--- Assignment ---
Transcribe only what runs from the line including "## 12. Q46->W and R57->W" through the last line of the entries, exactly as it appears.

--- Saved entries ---

=== Begin Enclosure ===

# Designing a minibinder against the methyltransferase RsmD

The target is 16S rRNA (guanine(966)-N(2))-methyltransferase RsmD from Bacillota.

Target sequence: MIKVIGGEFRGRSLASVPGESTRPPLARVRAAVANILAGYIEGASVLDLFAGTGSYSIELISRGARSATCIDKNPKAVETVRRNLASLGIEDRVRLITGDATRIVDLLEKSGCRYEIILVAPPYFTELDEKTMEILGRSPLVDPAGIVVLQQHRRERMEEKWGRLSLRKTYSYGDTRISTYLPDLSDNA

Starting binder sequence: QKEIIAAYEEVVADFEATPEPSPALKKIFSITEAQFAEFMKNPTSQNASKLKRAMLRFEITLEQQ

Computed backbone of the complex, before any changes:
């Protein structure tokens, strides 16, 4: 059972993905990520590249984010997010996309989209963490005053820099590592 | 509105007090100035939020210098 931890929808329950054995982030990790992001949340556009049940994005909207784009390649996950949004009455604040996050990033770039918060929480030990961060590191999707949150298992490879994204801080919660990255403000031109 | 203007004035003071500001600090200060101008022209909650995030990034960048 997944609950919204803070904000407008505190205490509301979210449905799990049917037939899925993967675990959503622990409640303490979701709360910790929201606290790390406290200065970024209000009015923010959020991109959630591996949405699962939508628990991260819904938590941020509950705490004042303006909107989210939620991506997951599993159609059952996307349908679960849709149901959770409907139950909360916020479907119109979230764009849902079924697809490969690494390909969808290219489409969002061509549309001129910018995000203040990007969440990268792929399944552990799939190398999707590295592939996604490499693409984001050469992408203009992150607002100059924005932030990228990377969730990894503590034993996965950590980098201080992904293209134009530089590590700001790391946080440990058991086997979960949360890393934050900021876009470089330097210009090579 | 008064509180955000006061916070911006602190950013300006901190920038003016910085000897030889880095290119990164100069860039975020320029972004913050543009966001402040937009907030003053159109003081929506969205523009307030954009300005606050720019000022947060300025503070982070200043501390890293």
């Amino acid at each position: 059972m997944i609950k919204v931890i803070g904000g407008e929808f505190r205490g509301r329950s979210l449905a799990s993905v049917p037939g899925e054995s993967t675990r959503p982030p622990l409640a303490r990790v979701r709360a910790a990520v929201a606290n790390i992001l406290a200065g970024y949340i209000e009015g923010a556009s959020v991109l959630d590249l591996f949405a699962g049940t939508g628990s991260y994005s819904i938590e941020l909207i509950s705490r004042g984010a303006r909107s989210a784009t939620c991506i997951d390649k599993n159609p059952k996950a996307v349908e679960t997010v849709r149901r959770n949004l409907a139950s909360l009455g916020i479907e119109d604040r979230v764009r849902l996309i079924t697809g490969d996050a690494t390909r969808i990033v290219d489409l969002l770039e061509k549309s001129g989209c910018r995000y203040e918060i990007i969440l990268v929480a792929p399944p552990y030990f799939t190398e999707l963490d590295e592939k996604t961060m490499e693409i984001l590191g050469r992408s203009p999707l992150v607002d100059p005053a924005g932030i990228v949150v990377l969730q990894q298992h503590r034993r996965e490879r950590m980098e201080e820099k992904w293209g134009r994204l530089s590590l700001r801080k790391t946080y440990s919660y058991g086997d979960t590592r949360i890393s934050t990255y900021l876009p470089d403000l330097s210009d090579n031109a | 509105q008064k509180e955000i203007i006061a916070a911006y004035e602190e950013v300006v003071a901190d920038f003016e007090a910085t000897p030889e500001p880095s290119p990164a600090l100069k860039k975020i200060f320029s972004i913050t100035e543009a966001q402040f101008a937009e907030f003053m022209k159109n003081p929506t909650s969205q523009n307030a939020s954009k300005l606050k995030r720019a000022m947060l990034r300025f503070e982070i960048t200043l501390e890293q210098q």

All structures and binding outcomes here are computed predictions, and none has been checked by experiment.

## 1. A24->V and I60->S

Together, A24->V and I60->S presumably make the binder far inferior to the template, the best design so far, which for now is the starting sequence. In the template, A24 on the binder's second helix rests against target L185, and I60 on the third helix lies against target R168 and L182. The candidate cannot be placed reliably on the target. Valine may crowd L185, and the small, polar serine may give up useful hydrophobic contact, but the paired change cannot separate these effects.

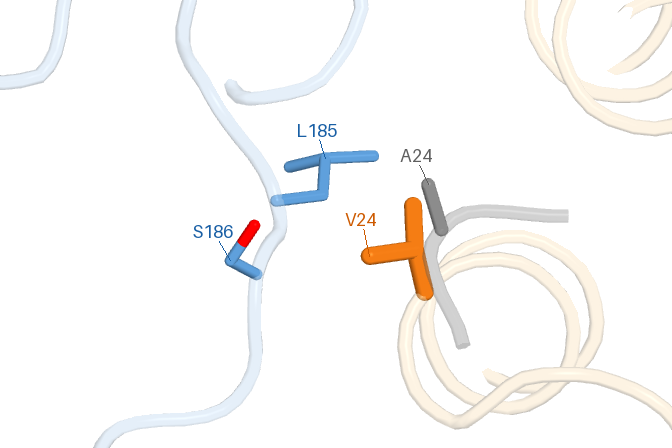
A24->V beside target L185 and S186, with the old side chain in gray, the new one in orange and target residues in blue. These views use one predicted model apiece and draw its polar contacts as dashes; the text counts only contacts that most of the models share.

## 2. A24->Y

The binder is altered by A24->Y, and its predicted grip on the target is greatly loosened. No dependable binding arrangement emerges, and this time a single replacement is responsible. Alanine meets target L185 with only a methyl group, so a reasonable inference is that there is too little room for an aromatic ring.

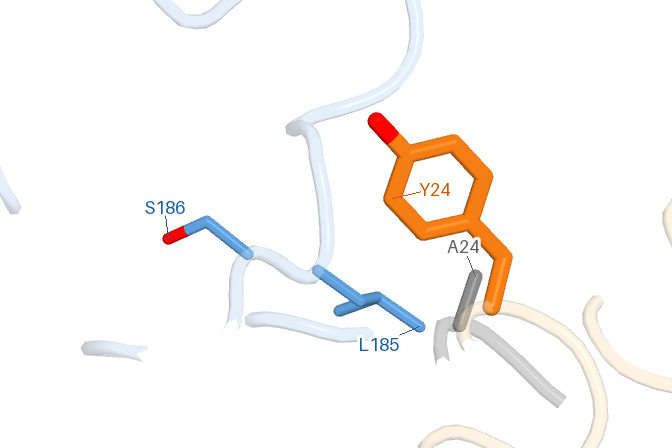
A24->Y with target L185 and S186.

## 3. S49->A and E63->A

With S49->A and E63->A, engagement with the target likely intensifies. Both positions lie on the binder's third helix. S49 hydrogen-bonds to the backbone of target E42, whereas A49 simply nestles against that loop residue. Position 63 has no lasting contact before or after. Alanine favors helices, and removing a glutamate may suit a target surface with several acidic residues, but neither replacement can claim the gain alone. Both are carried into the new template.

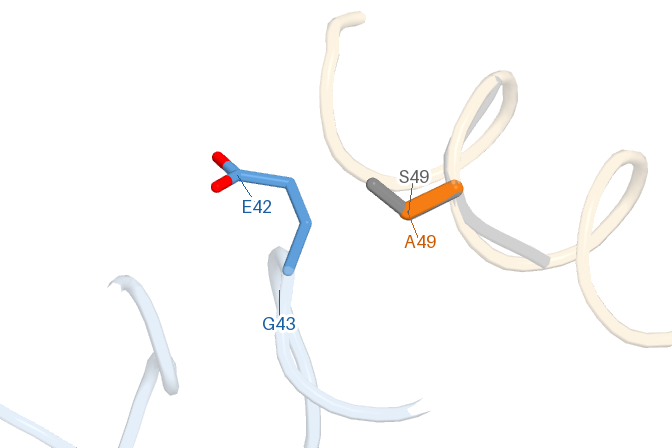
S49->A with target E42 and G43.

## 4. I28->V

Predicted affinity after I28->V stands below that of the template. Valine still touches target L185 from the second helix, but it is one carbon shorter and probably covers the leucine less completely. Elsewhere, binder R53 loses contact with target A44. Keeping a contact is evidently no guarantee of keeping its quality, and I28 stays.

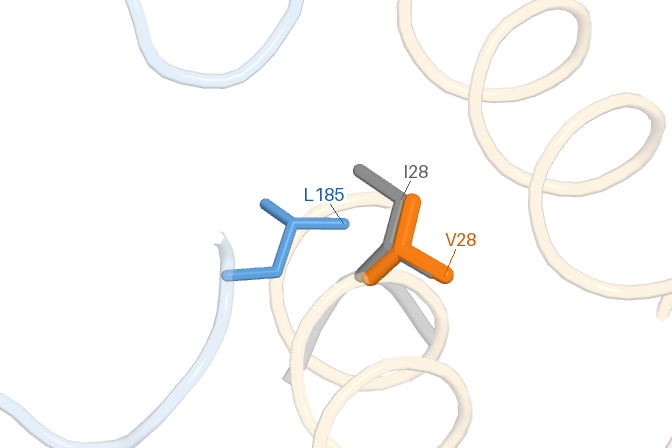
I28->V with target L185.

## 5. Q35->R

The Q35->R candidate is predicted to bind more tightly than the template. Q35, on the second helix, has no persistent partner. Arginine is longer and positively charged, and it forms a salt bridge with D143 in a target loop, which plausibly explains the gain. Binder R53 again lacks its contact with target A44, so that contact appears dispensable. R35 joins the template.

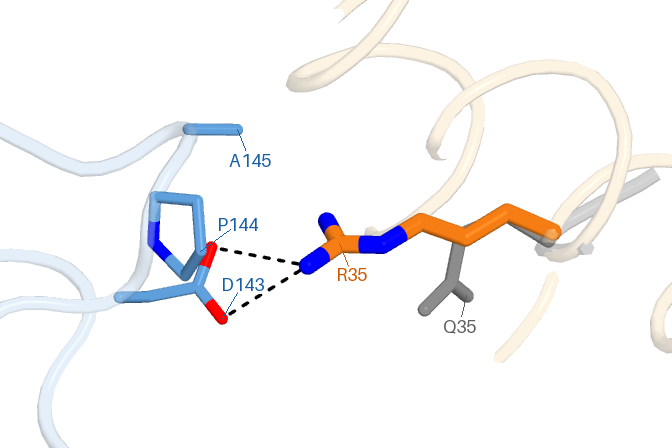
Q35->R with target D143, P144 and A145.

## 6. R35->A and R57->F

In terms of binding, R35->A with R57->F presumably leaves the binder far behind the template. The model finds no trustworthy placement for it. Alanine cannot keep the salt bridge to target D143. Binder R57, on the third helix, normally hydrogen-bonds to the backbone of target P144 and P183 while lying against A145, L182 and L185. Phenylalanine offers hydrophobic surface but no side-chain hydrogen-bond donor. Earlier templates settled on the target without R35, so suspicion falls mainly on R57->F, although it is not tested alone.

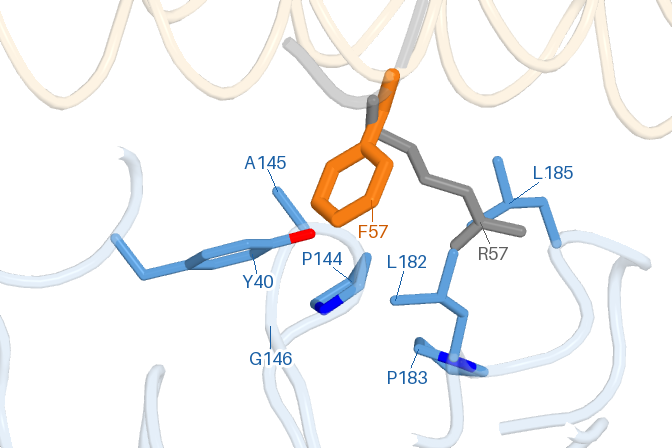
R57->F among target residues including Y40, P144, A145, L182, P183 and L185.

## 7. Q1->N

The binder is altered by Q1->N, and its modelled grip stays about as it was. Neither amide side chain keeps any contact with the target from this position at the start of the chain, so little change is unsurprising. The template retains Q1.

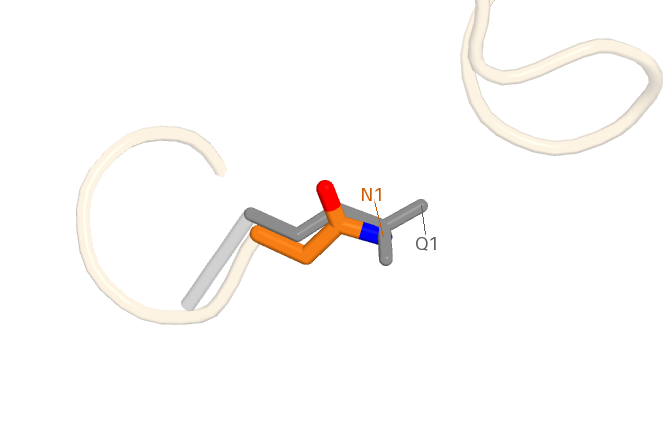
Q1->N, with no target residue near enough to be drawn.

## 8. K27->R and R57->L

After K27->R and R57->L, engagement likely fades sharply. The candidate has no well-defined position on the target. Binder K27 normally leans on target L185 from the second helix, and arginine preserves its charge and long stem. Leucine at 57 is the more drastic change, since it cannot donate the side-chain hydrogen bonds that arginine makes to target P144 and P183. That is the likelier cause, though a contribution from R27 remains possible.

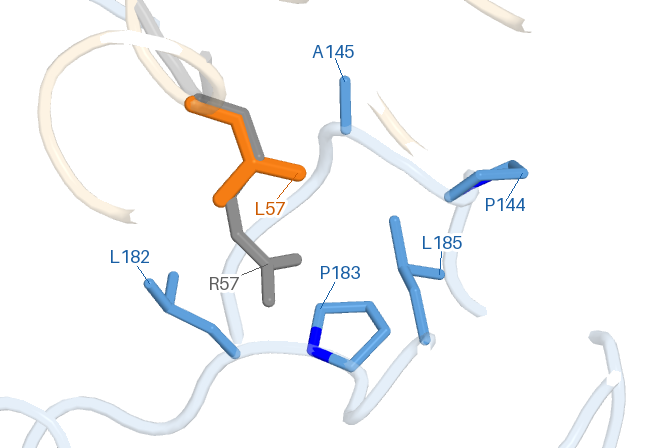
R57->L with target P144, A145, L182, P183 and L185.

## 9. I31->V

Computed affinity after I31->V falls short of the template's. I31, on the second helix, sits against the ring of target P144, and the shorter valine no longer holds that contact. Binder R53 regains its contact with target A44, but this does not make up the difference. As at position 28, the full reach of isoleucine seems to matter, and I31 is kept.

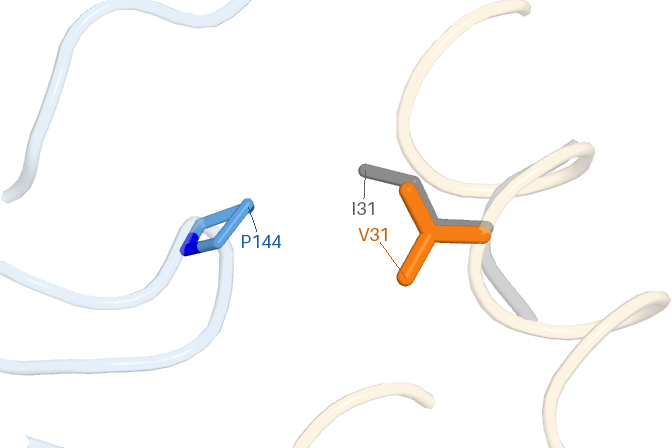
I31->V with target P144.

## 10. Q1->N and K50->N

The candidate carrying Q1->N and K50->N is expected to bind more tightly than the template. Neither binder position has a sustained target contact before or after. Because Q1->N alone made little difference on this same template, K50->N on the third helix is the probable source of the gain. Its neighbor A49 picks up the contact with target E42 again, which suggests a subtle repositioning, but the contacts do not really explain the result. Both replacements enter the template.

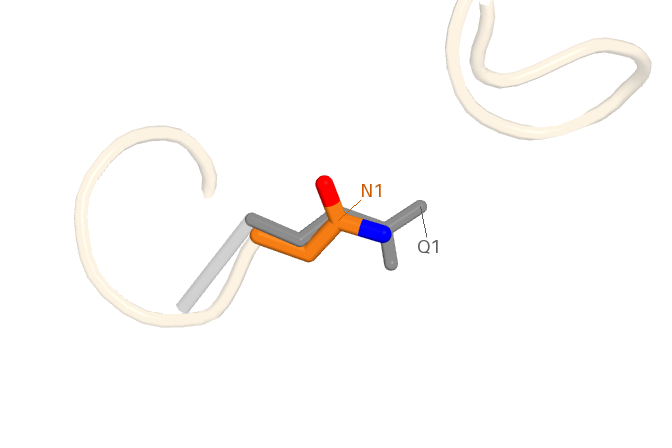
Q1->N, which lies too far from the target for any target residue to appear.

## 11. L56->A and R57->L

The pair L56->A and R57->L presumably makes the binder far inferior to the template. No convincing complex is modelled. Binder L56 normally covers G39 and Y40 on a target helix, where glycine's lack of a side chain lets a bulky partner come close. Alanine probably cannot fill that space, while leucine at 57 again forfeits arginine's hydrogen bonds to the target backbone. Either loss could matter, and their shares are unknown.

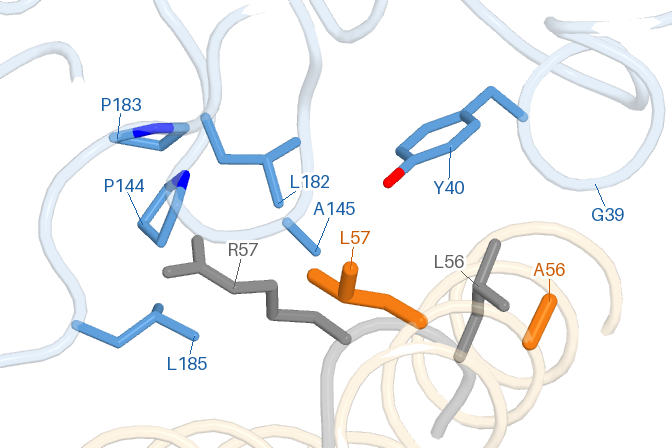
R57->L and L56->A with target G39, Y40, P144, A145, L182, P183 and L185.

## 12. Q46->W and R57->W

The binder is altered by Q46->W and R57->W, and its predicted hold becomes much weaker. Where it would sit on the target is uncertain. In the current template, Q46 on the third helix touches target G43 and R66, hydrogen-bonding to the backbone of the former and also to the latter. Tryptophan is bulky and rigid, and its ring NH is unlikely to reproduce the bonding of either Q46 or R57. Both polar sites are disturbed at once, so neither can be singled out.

=== End Enclosure ===

--- Solution ---
## 12. Q46->W and R57->W

The binder is altered by Q46->W and R57->W, and its predicted hold becomes much weaker. Where it would sit on the target is uncertain. In the current template, Q46 on the third helix touches target G43 and R66, hydrogen-bonding to the backbone of the former and also to the latter. Tryptophan is bulky and rigid, and its ring NH is unlikely to reproduce the bonding of either Q46 or R57. Both polar sites are disturbed at once, so neither can be singled out.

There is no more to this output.